• _Material provided_:
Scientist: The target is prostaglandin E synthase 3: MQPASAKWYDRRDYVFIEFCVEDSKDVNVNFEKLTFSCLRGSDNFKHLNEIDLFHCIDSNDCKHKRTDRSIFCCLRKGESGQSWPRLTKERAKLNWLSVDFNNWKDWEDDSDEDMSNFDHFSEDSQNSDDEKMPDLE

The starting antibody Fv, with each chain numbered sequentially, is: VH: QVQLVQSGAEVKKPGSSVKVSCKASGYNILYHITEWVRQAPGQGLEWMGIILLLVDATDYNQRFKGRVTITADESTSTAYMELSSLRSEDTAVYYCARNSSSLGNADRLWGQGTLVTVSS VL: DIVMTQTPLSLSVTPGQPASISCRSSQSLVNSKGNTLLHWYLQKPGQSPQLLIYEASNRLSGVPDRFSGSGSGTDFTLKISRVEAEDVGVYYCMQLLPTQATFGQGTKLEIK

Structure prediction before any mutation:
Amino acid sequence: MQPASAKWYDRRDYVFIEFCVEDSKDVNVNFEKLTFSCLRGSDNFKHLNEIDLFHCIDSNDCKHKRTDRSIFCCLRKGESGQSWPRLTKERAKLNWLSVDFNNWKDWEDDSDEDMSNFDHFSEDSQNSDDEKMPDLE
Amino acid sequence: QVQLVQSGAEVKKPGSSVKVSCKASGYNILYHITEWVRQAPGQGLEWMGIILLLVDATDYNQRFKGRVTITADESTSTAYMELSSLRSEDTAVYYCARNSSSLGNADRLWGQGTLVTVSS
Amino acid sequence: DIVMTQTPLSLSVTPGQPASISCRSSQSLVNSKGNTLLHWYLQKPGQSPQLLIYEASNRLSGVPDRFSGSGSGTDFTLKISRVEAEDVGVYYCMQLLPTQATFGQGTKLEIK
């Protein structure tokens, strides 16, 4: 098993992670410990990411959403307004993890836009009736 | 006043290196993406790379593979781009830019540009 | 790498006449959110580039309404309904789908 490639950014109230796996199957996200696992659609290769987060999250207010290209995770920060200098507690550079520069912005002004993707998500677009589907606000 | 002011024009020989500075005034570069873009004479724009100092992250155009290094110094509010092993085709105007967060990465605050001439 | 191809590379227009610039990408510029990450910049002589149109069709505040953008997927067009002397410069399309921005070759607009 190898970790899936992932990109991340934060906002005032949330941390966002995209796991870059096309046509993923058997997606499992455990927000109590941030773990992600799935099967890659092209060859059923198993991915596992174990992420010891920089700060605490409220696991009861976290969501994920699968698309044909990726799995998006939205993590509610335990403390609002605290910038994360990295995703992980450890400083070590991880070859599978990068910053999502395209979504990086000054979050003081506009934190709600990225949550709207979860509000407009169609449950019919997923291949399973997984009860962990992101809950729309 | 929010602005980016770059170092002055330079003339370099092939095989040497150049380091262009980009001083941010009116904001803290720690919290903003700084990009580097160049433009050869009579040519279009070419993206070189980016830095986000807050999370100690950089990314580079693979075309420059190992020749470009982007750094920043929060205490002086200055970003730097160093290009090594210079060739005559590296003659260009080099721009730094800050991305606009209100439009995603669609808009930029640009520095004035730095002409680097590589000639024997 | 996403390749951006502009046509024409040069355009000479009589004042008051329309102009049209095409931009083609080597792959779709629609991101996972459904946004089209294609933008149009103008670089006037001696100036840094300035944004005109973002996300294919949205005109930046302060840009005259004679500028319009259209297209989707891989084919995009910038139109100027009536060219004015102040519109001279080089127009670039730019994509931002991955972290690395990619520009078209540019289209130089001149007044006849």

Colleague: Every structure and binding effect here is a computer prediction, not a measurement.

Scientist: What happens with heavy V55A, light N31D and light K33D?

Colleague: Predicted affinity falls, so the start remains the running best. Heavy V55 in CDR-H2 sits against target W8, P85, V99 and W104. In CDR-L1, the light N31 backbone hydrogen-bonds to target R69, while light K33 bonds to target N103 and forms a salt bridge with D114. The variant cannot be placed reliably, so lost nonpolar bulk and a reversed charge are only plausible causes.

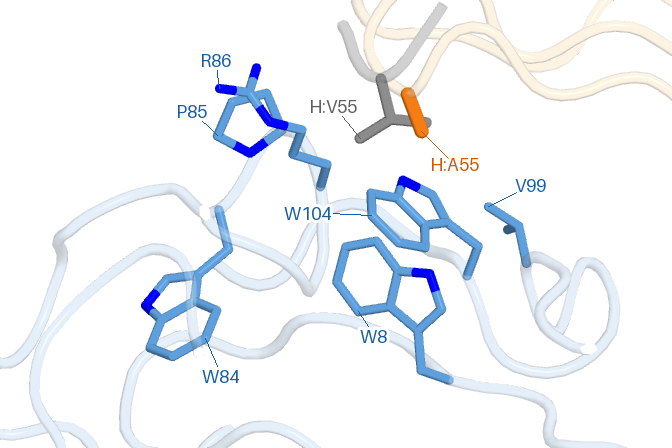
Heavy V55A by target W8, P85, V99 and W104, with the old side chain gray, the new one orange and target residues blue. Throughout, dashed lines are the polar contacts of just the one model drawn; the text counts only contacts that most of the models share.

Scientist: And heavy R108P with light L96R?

• _Exercise_: The string to find is "Scientist"; copy every line of the listing that has it.

• _Task answer_:
Scientist: The target is prostaglandin E synthase 3: MQPASAKWYDRRDYVFIEFCVEDSKDVNVNFEKLTFSCLRGSDNFKHLNEIDLFHCIDSNDCKHKRTDRSIFCCLRKGESGQSWPRLTKERAKLNWLSVDFNNWKDWEDDSDEDMSNFDHFSEDSQNSDDEKMPDLE
Scientist: What happens with heavy V55A, light N31D and light K33D?
Scientist: And heavy R108P with light L96R?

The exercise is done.